The company's disclosed concentration profile is defined by its aerospace and defense orientation at multiple levels. Aerospace and defense OEM customers collectively represented 61% of 2025 sales — a high share by disclosed size with a structural character, reflecting the company's deliberate positioning as a precision motion control supplier to the defense and commercial aerospace industry rather than dependence on any single name. Beneath that segment-level tilt, U.S. Government contracts represented 38% of total sales in 2025, primarily within Space and Defense and Military Aircraft — a moderate share with mixed character, combining structural positioning in the defense budget with dependency on appropriations continuity and program-level funding decisions. At the customer level, the five largest customers represented approximately 31% of 2025 sales — a moderate share with a dependency character, indicating that while no single buyer dominates, a handful of primes and agencies account for a meaningful portion of the top line. The Boeing Company individually accounted for 10% of 2025 sales across military, commercial, and space applications — a small share at the consolidated level, but a named dependency that adds idiosyncratic exposure to that customer's own production rates and program health. Together, these disclosures describe a business whose revenues are structurally anchored to defense and aerospace end markets, with government budget dynamics and prime contractor health as the primary external variables.
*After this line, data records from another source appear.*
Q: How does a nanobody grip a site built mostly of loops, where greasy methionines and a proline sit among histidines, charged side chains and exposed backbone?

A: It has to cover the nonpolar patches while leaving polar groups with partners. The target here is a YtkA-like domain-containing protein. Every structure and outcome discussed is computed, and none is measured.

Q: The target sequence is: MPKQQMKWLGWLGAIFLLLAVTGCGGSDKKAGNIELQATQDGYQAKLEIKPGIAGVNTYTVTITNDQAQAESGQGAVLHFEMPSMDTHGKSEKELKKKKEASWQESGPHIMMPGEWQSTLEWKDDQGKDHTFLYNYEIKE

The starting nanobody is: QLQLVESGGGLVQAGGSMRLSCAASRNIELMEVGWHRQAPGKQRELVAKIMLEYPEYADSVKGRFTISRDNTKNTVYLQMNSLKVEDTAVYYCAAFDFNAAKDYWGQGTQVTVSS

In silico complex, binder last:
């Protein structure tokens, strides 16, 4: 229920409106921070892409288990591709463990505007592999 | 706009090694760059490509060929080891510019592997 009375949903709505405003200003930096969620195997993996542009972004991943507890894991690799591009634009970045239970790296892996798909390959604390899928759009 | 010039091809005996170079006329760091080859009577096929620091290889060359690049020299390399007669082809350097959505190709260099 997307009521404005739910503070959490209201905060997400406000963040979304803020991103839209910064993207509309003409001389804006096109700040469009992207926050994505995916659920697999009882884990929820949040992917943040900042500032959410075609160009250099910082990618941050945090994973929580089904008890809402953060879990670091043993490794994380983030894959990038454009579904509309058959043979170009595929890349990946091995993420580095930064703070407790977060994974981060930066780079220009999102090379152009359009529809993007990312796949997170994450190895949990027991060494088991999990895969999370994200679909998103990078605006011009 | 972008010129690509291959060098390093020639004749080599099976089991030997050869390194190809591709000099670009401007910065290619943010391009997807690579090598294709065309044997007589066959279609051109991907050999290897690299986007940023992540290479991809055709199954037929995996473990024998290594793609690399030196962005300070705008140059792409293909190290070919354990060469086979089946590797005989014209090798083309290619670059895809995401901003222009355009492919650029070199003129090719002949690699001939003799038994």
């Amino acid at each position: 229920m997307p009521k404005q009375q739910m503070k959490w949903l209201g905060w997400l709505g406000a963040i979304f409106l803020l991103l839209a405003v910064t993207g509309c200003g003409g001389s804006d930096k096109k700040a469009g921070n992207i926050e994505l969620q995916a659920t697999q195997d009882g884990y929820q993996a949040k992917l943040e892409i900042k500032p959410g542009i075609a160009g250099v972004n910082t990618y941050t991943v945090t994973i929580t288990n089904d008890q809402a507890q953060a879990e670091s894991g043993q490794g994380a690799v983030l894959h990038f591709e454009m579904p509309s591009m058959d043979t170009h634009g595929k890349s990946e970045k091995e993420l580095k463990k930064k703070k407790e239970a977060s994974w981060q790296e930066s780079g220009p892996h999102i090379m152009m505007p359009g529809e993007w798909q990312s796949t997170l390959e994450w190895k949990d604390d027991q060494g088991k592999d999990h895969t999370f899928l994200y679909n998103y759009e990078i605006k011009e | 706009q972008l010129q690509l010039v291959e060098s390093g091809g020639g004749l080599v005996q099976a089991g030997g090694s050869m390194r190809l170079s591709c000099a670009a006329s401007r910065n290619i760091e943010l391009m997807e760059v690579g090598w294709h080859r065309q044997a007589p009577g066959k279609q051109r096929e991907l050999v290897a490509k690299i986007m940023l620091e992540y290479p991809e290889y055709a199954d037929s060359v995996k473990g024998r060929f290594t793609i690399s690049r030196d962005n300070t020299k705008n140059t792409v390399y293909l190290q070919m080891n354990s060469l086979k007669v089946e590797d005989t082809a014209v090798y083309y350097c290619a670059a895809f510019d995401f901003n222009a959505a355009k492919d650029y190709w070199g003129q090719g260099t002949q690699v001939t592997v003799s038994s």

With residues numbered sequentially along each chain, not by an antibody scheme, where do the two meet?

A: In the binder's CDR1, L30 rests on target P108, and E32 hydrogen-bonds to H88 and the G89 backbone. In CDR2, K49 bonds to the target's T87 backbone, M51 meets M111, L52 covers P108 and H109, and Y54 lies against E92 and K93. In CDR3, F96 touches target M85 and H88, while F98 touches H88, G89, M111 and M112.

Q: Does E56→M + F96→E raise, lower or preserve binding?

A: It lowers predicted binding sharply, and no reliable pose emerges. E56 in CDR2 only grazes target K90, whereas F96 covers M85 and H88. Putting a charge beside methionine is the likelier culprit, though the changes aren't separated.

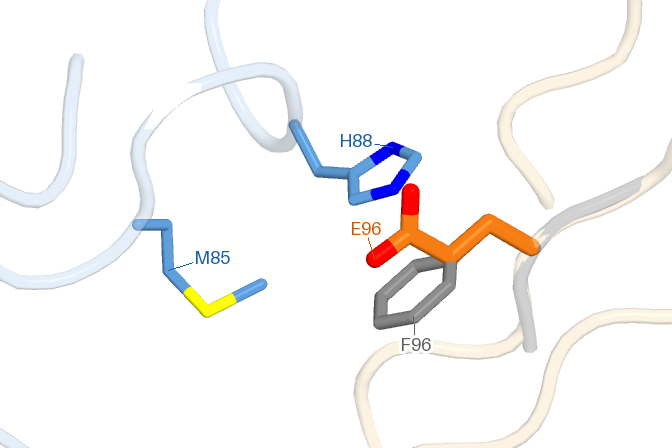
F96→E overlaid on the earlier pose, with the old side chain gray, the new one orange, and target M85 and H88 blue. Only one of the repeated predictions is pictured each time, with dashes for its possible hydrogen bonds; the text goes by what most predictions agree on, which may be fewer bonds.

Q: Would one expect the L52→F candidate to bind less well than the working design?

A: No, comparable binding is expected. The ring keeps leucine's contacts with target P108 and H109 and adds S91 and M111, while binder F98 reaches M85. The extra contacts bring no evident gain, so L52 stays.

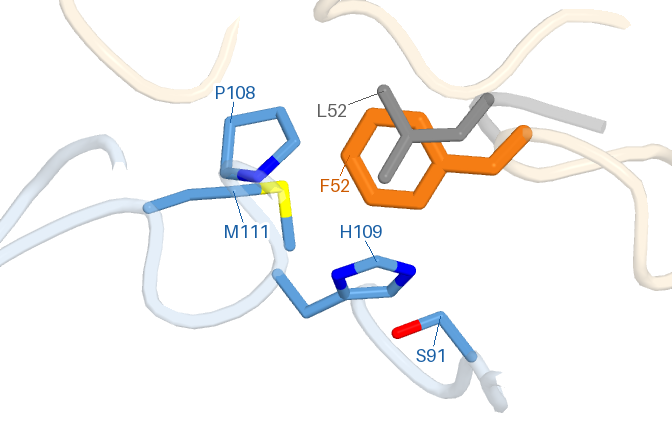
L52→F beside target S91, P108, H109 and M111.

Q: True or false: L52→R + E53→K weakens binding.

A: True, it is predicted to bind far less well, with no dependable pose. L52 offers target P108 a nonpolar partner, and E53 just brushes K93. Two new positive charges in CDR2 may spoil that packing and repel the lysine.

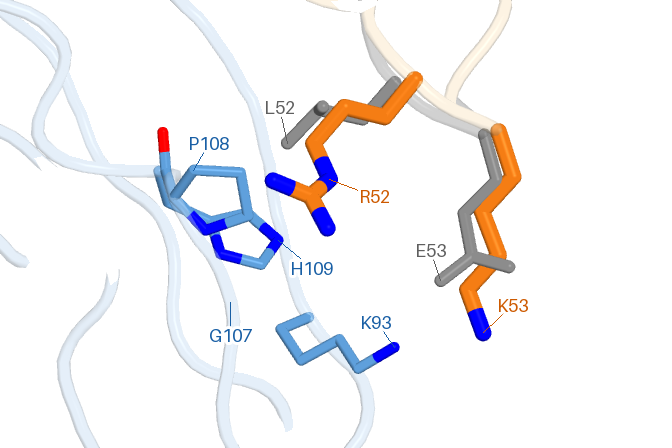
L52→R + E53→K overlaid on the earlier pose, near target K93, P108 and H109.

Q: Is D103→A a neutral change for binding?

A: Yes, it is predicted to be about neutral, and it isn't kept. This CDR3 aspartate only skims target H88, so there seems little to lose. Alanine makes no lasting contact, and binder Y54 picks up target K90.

For the engine’s reasoning on MOG-A’s current verdict — including which dimensions drove the score — see the per-dimension breakdown.
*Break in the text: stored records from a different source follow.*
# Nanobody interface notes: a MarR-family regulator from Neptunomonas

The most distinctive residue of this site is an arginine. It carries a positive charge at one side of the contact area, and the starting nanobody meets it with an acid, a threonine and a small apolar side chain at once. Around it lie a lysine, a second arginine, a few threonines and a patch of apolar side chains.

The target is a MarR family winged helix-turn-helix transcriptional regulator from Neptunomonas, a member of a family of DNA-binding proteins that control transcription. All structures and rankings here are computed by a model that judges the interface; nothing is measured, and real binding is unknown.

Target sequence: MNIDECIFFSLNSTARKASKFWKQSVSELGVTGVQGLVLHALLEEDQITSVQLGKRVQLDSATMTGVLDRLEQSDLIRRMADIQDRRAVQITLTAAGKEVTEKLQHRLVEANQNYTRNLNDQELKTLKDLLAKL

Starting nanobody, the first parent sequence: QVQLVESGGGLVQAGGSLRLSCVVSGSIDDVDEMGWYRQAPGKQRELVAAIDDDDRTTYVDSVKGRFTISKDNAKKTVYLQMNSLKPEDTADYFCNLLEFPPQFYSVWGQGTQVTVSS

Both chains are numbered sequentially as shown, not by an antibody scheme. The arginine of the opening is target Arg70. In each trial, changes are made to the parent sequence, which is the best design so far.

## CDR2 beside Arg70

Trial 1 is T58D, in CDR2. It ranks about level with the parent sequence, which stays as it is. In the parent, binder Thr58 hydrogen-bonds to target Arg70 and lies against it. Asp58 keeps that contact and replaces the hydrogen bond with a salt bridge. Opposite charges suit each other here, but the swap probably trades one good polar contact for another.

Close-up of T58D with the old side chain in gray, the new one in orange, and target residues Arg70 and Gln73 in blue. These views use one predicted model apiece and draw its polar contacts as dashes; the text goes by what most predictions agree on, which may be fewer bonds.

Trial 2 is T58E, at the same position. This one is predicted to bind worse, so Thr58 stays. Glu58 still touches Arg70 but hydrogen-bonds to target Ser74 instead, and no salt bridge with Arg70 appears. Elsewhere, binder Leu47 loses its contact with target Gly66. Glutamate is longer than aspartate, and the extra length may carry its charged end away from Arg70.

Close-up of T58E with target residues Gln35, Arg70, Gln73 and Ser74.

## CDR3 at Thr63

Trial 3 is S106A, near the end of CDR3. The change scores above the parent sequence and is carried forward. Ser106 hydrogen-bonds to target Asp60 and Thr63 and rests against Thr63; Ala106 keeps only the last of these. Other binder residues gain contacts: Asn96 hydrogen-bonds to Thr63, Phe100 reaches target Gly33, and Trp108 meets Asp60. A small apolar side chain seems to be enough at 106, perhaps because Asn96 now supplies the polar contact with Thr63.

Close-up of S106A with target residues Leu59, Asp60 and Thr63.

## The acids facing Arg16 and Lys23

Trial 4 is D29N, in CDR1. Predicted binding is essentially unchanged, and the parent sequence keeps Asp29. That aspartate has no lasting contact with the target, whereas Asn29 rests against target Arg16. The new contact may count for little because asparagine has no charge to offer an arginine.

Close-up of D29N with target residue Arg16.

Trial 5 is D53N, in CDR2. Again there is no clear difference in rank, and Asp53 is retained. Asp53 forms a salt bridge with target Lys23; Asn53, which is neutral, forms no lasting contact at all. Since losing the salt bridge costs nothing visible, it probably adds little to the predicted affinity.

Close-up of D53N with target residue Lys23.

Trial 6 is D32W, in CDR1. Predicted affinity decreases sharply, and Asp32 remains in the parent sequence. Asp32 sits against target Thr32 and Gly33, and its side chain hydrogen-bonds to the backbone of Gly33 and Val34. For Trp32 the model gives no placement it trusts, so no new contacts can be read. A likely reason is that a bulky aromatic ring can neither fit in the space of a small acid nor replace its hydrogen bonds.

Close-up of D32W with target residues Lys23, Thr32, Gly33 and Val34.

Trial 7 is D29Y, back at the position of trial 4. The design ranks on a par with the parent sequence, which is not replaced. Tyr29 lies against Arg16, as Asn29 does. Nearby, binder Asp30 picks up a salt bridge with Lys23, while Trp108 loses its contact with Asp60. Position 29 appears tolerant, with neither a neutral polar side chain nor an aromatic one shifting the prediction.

| Symbol | Name | HIGH | MEDIUM | LOW | Total |
|---|---|---|---|---|---|
| MOG-A● | Moog Inc. | 1 | 2 | 1 | 4 |
| AVAV | AeroVironment, Inc. | 1 | 1 | 2 | 4 |
| ACHR | Archer Aviation Inc. | 1 | 0 | 0 | 1 |
| AXON | Axon Enterprise, Inc. | 0 | 2 | 0 | 2 |
| AIR | AAR Corp. | 0 | 0 | 1 | 1 |
| ATRO | Astronics Corporation | 0 | 0 | 1 | 1 |
Concentration counts reflect items disclosed in each peer’s most recent 10-K; disclosed-size classification uses TrendMatrix’s internal 10-K extraction taxonomy.